Below are the entries; give again exactly the lines from the one mentioning "User: A loop" through the one mentioning "This is the", inclusive.

Provided data
++++

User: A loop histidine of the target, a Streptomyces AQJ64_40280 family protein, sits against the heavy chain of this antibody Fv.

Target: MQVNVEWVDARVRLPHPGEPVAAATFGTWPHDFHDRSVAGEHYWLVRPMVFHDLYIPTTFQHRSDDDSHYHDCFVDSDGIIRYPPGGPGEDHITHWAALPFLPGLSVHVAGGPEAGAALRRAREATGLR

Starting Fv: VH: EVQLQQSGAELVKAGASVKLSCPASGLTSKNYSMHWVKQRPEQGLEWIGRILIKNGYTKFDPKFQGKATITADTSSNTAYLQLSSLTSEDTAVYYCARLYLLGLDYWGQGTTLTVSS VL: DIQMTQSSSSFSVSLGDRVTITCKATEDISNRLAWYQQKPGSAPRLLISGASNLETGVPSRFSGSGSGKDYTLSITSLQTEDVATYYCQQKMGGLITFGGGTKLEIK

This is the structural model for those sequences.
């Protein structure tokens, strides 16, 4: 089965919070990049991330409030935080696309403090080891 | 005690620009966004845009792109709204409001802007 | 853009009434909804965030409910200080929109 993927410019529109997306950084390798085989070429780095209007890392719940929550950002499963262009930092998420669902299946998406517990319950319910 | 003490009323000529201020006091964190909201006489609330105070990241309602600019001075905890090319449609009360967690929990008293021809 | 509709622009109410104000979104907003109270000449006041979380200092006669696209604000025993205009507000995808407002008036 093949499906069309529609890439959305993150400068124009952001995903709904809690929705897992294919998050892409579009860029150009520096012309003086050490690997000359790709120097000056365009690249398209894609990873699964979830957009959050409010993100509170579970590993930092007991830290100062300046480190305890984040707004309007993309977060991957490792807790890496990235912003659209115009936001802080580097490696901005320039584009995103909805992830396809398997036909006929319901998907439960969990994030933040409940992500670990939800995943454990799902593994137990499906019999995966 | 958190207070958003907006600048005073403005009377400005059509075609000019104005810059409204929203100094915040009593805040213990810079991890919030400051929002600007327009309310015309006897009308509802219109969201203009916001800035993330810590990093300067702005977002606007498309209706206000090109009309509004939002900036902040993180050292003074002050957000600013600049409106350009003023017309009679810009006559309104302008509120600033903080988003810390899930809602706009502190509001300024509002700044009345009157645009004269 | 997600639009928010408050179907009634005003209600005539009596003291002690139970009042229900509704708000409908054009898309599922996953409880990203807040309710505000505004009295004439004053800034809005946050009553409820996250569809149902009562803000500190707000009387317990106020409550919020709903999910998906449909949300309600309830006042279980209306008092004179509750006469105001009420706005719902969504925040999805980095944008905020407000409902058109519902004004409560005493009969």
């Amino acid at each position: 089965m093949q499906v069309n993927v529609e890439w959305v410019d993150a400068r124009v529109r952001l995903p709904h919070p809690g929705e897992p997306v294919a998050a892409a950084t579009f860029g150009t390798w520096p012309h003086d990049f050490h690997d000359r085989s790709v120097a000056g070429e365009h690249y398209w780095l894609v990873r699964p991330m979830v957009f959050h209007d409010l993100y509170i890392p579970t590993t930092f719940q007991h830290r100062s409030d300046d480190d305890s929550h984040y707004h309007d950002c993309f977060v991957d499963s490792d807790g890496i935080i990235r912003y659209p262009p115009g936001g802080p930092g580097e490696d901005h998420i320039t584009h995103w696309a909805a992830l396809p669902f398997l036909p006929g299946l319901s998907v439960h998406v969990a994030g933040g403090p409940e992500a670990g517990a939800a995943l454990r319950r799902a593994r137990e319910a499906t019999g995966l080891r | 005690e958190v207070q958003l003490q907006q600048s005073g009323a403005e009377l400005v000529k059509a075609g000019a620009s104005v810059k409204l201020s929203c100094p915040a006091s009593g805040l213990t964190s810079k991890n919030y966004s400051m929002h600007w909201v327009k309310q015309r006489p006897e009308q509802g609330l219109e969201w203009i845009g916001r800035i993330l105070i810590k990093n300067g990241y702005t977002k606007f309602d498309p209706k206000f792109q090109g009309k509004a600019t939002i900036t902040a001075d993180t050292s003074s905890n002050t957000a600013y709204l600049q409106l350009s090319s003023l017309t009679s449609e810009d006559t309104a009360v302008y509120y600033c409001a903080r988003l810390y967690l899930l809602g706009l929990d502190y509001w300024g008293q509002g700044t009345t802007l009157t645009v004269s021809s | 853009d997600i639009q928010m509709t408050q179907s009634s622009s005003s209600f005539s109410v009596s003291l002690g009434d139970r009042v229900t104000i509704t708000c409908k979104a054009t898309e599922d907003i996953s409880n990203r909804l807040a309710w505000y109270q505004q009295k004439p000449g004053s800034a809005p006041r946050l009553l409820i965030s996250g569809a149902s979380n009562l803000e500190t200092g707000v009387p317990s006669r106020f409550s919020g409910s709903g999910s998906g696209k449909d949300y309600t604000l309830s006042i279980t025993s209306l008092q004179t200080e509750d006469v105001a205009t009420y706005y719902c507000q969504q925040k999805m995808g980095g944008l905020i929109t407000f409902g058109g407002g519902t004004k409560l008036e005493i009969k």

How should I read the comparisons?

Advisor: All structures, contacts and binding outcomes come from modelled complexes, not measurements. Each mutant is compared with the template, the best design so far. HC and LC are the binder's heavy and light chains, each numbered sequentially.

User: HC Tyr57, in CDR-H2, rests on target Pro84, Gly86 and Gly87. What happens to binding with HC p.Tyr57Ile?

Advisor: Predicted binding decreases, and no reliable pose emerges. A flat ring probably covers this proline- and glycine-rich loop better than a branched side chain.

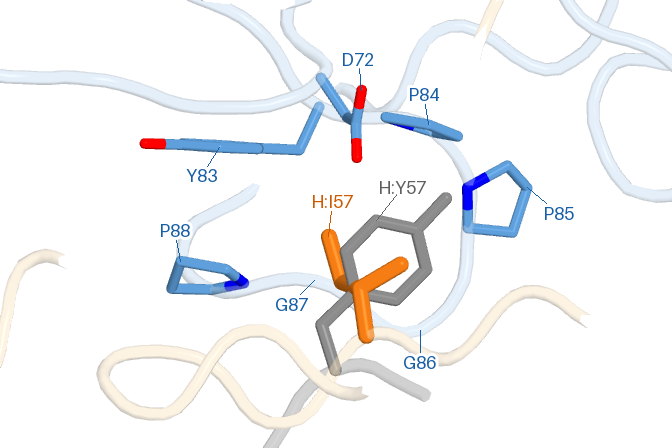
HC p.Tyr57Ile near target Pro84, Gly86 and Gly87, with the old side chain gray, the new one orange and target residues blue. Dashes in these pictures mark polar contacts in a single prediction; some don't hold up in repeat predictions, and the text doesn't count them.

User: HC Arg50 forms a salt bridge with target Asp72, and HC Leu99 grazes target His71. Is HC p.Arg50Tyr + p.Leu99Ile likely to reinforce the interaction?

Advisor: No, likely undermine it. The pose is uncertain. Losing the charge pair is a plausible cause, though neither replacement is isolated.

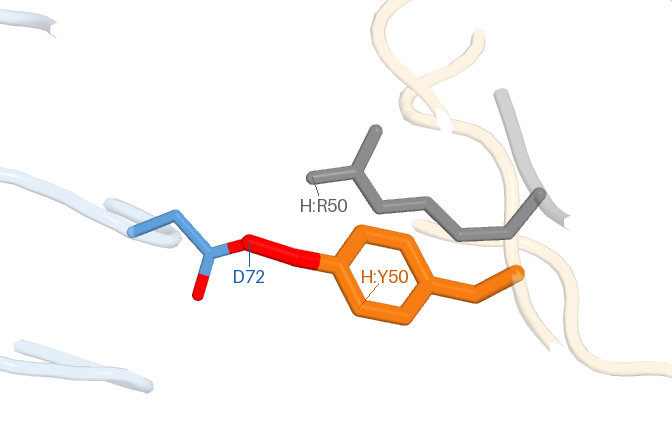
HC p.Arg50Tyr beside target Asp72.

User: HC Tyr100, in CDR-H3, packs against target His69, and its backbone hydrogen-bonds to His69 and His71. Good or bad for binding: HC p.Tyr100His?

++++

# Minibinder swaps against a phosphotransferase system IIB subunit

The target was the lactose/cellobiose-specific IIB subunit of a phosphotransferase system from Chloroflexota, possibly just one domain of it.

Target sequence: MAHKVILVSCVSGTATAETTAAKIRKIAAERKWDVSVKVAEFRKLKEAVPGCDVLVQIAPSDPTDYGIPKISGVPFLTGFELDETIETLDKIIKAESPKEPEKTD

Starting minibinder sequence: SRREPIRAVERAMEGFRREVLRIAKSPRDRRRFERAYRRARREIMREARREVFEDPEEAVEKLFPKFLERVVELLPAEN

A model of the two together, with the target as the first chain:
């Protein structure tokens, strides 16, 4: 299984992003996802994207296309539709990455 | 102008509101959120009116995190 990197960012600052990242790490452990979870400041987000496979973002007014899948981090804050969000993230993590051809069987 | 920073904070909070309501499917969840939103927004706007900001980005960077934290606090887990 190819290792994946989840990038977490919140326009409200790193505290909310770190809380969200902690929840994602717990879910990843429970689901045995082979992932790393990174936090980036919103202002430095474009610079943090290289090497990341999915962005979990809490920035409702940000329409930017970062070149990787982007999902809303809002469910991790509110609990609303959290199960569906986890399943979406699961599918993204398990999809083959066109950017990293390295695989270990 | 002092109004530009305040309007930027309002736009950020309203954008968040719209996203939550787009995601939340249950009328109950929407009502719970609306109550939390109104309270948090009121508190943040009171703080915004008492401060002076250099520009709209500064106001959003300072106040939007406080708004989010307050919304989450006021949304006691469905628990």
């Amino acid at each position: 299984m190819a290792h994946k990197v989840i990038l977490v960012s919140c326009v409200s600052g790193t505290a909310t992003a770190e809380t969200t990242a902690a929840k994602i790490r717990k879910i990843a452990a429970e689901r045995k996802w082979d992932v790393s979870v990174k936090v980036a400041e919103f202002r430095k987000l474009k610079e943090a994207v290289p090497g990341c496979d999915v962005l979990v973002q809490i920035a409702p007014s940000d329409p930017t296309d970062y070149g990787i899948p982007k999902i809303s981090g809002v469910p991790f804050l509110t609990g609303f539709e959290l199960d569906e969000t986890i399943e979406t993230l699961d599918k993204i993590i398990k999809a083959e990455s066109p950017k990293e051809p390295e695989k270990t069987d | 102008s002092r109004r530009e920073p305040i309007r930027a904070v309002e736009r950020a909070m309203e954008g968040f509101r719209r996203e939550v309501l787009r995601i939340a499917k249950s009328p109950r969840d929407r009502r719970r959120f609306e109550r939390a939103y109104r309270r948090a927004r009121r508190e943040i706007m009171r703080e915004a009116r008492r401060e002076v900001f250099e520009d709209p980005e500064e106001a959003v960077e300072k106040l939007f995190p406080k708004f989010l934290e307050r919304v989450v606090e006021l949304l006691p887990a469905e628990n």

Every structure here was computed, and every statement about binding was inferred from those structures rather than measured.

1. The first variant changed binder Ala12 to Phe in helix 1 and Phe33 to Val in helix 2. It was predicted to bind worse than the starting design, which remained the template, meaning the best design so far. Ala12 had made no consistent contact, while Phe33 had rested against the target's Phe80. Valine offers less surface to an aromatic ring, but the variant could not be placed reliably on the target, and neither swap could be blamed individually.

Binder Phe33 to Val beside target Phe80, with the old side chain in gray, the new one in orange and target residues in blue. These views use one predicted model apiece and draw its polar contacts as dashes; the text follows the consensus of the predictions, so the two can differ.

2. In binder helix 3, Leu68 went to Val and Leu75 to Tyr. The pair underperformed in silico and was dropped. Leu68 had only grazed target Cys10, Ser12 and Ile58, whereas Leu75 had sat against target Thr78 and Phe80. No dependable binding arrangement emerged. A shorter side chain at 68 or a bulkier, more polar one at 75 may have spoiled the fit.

++++

Answer to this exercise
User: A loop histidine of the target, a Streptomyces AQJ64_40280 family protein, sits against the heavy chain of this antibody Fv.

Target: MQVNVEWVDARVRLPHPGEPVAAATFGTWPHDFHDRSVAGEHYWLVRPMVFHDLYIPTTFQHRSDDDSHYHDCFVDSDGIIRYPPGGPGEDHITHWAALPFLPGLSVHVAGGPEAGAALRRAREATGLR

Starting Fv: VH: EVQLQQSGAELVKAGASVKLSCPASGLTSKNYSMHWVKQRPEQGLEWIGRILIKNGYTKFDPKFQGKATITADTSSNTAYLQLSSLTSEDTAVYYCARLYLLGLDYWGQGTTLTVSS VL: DIQMTQSSSSFSVSLGDRVTITCKATEDISNRLAWYQQKPGSAPRLLISGASNLETGVPSRFSGSGSGKDYTLSITSLQTEDVATYYCQQKMGGLITFGGGTKLEIK

This is the structural model for those sequences.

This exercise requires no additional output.